Technical analysis of markets has been around ever since there have been markets. The wise trader has understood how commodity prices fluctuate and has traded accordingly. More formal systems had to wait for rice traders in Japan three hundred years ago. Traders recognized price patterns, recorded them, and named them. They came to realize that the fundamentals of trading commodities included understanding and following Candlestick patterns. The traders who read Candlestick pattern formations were able to more reliably predict and profit from the rise and fall in the price of rice. These same Candlestick analysis tools work today in commodities trading as well as trading stocks and trading options.
Knowing and using the fundamentals of trading commodities helps traders understand the potential range of a commodity price through fundamental analysis. By using technical analysis the trader is able to follow and predict price movement over days, hours, and even minutes during day trading. Of the two, fundamental and technical analysis, it is typically technical analysis that helps the trader with short term decisions on buying and selling commodities.

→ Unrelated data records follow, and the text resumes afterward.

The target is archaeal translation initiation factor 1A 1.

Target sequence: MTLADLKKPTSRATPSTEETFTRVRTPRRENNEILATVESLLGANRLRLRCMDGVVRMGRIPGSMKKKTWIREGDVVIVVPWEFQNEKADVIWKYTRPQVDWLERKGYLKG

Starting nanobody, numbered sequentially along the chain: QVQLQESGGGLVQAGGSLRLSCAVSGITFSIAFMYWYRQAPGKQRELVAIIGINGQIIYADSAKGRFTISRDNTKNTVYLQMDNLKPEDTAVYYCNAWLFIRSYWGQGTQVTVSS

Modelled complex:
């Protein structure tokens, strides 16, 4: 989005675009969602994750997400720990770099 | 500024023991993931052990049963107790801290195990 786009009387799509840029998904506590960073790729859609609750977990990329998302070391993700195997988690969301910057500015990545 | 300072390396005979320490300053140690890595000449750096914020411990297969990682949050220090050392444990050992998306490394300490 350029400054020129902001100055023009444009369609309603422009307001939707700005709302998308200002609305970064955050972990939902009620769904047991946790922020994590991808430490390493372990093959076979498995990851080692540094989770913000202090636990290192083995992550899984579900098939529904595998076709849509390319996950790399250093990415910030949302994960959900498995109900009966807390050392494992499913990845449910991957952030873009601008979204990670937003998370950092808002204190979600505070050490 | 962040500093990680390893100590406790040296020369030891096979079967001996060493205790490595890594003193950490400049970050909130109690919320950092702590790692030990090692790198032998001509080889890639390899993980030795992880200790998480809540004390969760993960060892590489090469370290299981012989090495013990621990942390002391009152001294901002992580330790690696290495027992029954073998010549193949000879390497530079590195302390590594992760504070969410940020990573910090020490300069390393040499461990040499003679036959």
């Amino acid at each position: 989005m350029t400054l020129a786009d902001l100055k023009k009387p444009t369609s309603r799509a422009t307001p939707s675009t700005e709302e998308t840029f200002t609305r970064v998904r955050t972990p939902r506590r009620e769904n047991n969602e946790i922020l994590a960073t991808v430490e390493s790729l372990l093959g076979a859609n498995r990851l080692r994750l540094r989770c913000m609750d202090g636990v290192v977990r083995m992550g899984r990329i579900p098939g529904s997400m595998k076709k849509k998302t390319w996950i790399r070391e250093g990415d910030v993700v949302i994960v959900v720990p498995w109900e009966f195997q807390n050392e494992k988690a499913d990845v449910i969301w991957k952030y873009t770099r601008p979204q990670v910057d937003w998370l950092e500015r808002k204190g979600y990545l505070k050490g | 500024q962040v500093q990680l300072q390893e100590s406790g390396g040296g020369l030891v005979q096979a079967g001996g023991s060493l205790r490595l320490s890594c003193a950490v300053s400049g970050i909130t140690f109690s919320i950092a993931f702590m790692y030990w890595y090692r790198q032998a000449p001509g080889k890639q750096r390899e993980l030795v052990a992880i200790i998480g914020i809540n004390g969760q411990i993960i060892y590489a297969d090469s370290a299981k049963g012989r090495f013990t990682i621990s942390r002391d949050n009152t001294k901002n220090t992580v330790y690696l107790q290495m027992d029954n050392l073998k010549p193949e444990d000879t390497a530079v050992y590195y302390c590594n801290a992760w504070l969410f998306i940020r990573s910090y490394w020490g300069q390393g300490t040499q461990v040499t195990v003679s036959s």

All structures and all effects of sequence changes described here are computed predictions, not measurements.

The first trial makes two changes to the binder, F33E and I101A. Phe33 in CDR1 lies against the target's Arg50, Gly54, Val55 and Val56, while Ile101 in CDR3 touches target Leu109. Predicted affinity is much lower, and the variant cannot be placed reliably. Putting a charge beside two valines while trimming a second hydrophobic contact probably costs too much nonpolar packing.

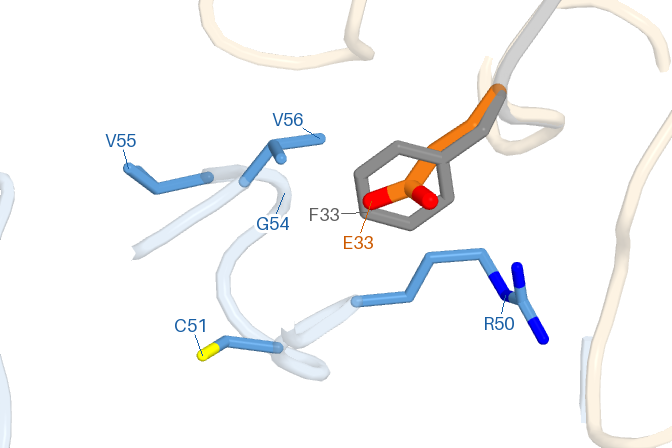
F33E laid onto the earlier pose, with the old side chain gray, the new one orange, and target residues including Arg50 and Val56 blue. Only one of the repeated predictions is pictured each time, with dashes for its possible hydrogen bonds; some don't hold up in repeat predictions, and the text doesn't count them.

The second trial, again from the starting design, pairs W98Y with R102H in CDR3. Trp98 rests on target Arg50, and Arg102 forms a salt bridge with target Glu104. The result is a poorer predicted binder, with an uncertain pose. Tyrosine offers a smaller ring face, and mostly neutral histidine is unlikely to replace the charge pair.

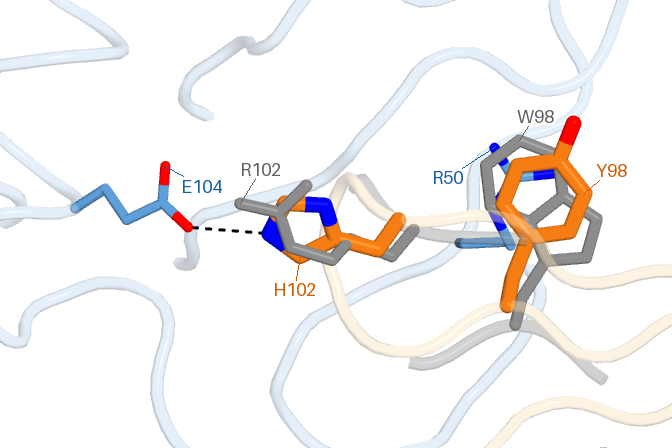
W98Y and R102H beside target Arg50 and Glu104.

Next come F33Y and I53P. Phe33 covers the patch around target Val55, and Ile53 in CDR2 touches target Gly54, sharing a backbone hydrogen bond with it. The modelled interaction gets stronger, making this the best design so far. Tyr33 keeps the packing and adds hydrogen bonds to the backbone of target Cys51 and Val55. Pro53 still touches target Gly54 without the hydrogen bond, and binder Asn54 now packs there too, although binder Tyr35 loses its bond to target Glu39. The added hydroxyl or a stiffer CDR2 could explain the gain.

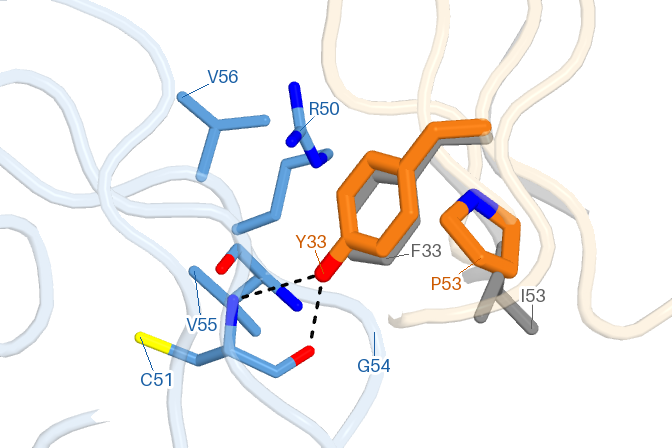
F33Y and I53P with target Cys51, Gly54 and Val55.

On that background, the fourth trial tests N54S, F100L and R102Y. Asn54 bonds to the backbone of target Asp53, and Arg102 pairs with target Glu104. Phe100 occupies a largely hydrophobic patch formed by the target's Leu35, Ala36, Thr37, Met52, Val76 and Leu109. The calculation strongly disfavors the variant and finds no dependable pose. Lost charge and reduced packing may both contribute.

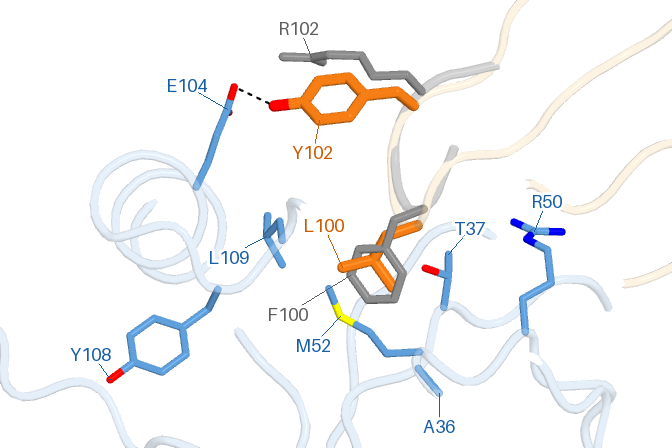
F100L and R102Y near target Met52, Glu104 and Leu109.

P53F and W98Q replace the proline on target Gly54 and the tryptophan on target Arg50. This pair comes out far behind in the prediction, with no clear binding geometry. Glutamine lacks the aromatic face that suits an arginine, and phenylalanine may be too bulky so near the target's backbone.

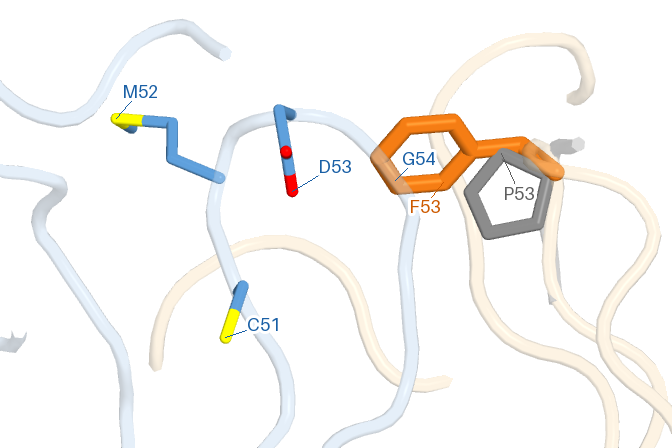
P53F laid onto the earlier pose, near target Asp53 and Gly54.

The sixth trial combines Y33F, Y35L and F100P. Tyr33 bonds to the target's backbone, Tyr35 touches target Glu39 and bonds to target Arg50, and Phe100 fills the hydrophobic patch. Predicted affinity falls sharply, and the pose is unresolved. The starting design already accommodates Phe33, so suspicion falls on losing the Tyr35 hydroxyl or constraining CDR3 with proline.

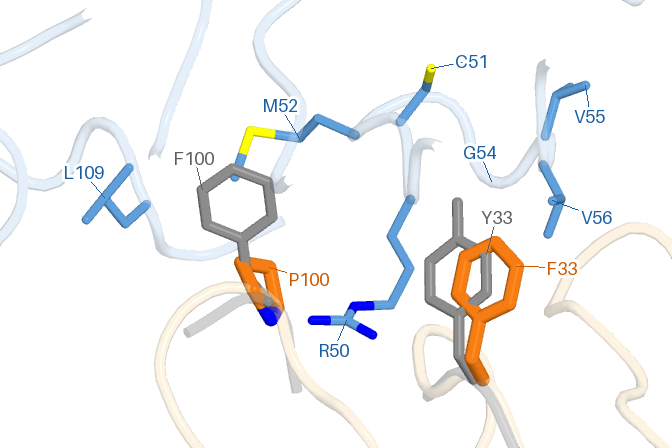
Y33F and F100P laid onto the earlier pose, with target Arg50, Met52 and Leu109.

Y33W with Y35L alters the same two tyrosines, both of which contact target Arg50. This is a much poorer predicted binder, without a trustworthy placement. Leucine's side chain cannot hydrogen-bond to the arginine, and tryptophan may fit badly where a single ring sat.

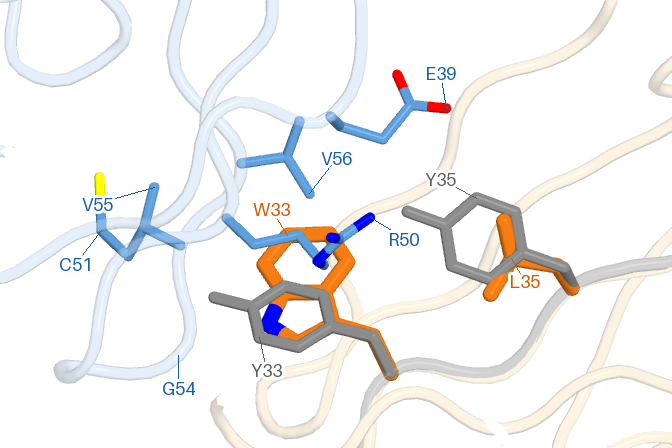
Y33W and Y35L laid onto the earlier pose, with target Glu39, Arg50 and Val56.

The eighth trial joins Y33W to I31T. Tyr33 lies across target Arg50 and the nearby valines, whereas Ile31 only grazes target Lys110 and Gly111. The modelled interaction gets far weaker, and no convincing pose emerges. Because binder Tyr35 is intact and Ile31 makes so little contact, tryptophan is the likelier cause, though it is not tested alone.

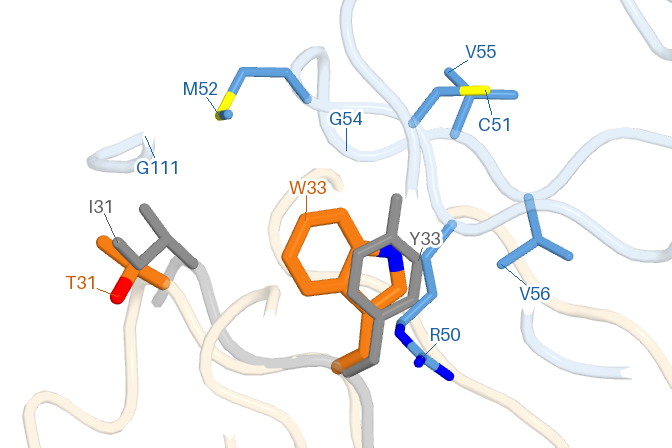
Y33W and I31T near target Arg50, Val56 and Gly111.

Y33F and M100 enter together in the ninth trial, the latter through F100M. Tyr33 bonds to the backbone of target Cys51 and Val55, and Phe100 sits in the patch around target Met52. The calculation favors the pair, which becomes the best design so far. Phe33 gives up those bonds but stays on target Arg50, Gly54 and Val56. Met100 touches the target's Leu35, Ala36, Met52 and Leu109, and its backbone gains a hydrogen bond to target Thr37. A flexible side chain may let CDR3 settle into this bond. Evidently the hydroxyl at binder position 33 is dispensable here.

Market Direction: The Dow moved right to the 200 day moving average on Friday. After three strong trading days, today's selling was evident from the open that the profit-taking had set in. The fact that it could not get up through the 200 day moving average made it obvious the 200 day MA was acting as resistance. What does this indicate for the price trend. The Bearish Harami revealed the buying had stopped. Witnessing this right at the 200 day moving average immediately allowed for an assessment of what the trend might be doing here. The failure of the Dow to go up through the 200 day moving average made the prospect of a profit-taking pullback to the 50 day moving average very viable.
The same analysis can be applied to the NASDAQ chart. After gapping through the 50 day moving average on Friday, today's selling would make the 50 day moving average a likely target. Knowing the simple rules about candlestick signals and the moving averages allows an investor to make a game plan, even if it is relatively short-term. In the case of the NASDAQ, once a potential resistance level has been breached, prices usually come back and test the resistance level to see if it will act as support. This reason provides foresight to see what type of signal will occur at the 50 day Moving average.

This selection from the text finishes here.